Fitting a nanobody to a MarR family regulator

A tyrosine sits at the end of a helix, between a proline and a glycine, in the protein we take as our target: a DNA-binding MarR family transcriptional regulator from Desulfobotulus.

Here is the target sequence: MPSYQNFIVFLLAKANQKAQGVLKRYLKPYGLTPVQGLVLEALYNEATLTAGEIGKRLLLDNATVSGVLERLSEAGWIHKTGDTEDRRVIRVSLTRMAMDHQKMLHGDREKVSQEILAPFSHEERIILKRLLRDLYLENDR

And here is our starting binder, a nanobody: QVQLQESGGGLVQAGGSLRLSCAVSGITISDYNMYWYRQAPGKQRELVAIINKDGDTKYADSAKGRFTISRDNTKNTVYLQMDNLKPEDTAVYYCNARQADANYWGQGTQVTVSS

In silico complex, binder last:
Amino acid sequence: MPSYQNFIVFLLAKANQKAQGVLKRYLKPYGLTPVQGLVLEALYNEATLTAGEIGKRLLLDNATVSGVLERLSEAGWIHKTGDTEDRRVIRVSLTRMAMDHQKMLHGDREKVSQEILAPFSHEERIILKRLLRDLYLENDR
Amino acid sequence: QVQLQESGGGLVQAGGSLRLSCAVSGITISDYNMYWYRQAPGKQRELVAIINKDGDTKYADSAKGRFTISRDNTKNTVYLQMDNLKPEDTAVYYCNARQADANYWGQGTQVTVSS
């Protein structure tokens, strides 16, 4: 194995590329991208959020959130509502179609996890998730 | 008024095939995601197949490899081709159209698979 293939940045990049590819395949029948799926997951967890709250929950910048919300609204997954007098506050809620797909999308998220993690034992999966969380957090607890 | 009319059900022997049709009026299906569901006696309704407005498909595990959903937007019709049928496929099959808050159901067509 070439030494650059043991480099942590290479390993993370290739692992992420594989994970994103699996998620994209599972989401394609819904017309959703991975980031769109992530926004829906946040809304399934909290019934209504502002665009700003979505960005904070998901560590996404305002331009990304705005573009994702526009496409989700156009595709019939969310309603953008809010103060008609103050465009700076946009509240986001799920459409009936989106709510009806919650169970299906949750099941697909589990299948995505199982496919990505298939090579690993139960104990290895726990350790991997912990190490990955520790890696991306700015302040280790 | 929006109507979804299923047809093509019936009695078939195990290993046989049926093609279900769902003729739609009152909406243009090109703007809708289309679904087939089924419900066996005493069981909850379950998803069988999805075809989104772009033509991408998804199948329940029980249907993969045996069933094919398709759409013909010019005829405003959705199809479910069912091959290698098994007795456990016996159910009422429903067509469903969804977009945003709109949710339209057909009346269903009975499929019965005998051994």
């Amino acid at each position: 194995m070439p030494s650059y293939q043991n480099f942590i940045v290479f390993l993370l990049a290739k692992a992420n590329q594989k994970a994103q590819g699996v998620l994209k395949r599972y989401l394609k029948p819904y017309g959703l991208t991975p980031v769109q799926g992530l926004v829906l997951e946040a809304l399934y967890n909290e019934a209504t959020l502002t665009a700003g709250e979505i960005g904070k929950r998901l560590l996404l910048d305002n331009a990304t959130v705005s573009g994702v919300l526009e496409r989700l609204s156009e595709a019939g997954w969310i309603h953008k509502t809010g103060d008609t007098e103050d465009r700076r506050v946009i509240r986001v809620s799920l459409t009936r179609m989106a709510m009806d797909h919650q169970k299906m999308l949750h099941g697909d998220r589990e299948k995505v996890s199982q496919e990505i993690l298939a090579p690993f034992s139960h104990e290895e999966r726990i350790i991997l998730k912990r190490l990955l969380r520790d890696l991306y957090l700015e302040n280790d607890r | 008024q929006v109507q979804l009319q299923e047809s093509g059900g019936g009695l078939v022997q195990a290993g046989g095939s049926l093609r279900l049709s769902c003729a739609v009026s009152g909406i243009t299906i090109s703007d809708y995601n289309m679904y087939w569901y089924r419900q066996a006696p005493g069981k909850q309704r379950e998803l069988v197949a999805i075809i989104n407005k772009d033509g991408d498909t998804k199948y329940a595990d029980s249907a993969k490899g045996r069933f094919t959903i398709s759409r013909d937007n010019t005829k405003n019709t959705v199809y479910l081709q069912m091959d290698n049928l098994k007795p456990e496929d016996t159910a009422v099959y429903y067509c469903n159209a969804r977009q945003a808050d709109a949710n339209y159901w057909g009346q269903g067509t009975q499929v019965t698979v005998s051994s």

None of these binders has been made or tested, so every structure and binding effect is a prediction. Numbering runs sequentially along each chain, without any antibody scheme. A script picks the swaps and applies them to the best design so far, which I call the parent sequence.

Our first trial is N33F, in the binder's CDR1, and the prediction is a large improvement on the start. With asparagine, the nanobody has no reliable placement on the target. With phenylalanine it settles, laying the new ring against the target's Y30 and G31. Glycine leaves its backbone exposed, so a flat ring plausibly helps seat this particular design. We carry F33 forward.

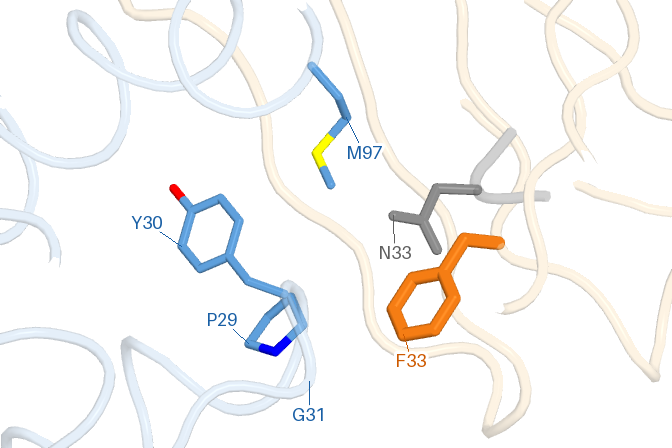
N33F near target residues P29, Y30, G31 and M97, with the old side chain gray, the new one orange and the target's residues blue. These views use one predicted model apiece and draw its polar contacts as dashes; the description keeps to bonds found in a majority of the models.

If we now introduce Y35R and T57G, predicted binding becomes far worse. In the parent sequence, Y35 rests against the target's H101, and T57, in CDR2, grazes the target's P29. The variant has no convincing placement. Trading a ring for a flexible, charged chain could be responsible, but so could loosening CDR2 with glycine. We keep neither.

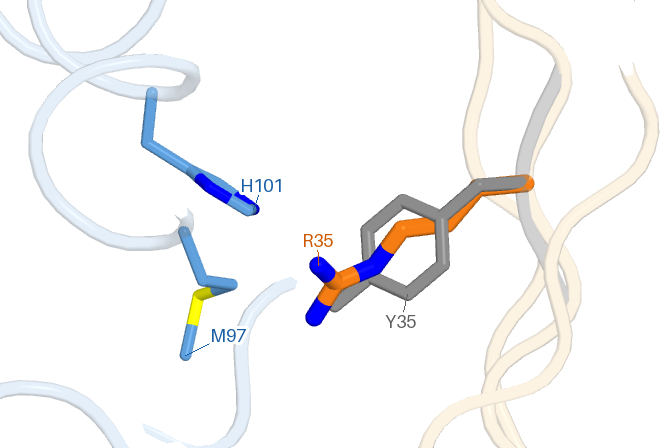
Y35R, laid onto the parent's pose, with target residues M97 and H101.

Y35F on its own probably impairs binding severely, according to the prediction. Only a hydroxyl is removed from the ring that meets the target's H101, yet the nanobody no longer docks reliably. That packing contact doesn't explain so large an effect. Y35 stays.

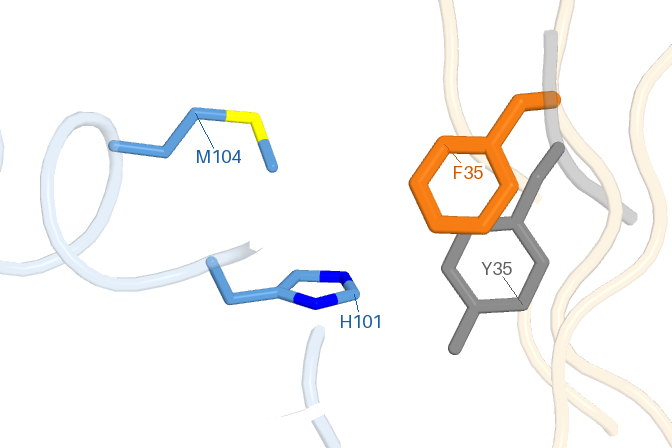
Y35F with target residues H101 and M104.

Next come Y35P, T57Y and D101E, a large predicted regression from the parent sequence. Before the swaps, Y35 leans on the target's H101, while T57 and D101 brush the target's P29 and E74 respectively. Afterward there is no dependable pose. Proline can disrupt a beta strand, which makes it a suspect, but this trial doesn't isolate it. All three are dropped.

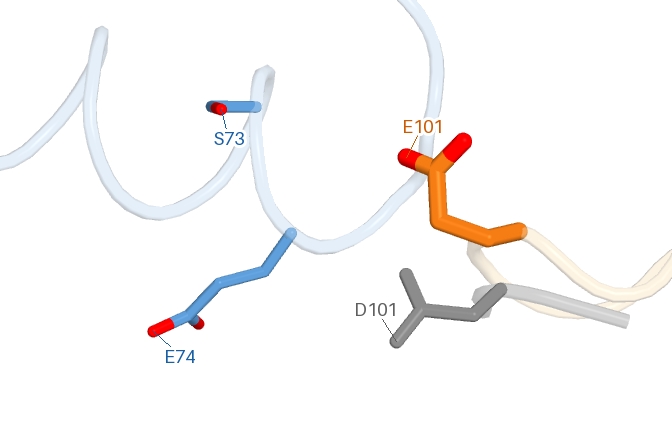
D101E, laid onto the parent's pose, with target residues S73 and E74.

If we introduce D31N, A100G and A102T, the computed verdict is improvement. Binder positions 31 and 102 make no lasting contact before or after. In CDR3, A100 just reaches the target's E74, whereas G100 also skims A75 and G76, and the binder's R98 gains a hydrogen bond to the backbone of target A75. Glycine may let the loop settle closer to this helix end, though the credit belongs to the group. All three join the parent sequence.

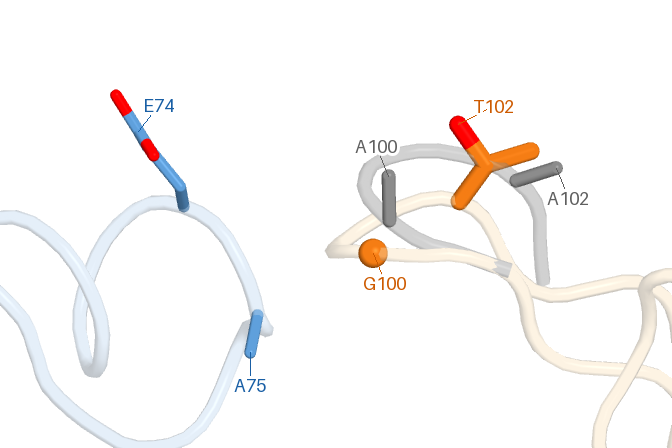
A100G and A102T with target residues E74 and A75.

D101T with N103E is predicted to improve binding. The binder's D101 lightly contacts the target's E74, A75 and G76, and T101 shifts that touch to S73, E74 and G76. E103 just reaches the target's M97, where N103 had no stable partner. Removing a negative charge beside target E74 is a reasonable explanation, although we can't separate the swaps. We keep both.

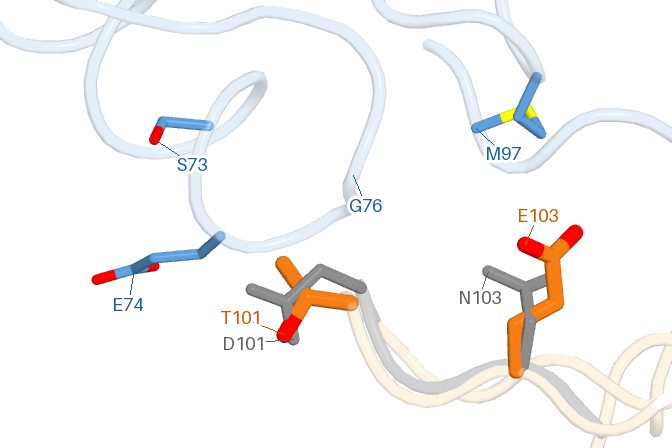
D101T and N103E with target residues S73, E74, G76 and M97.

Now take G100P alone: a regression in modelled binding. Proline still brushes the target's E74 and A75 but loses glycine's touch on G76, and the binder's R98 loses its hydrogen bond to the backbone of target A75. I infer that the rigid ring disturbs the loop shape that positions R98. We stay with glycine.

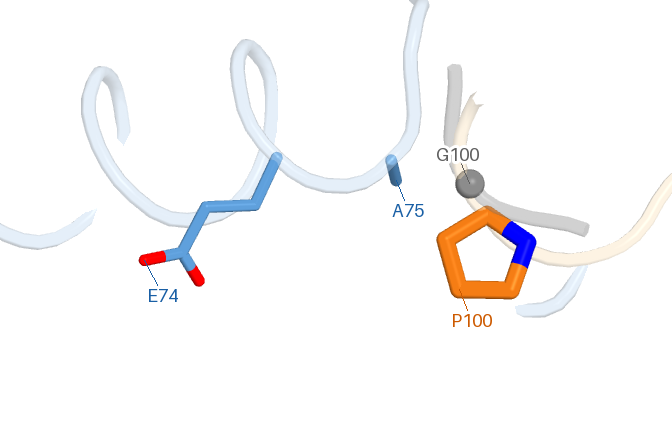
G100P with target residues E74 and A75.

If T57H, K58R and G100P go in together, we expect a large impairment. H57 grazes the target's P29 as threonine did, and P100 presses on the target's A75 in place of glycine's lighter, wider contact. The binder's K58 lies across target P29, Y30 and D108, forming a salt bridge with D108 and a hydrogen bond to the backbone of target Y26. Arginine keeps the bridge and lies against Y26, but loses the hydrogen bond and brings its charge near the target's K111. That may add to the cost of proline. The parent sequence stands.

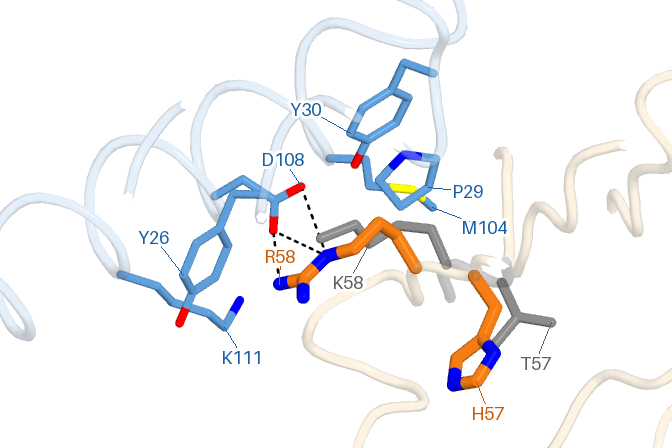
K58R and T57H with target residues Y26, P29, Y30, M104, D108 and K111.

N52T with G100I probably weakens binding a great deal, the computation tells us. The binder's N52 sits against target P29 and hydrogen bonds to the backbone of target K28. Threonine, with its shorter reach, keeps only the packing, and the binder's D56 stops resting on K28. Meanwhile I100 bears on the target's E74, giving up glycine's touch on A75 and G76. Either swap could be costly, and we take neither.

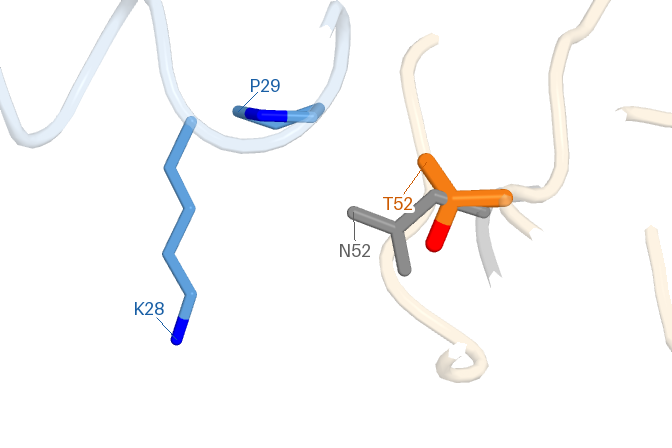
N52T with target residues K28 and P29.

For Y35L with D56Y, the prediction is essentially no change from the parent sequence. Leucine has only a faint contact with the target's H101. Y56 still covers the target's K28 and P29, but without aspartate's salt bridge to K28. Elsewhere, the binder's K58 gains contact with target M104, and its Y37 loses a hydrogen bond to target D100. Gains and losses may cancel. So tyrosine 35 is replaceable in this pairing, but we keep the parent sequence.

Directions: Return the lines of the records that include the string "placement".

Response box:
Our first trial is N33F, in the binder's CDR1, and the prediction is a large improvement on the start. With asparagine, the nanobody has no reliable placement on the target. With phenylalanine it settles, laying the new ring against the target's Y30 and G31. Glycine leaves its backbone exposed, so a flat ring plausibly helps seat this particular design. We carry F33 forward.
If we now introduce Y35R and T57G, predicted binding becomes far worse. In the parent sequence, Y35 rests against the target's H101, and T57, in CDR2, grazes the target's P29. The variant has no convincing placement. Trading a ring for a flexible, charged chain could be responsible, but so could loosening CDR2 with glycine. We keep neither.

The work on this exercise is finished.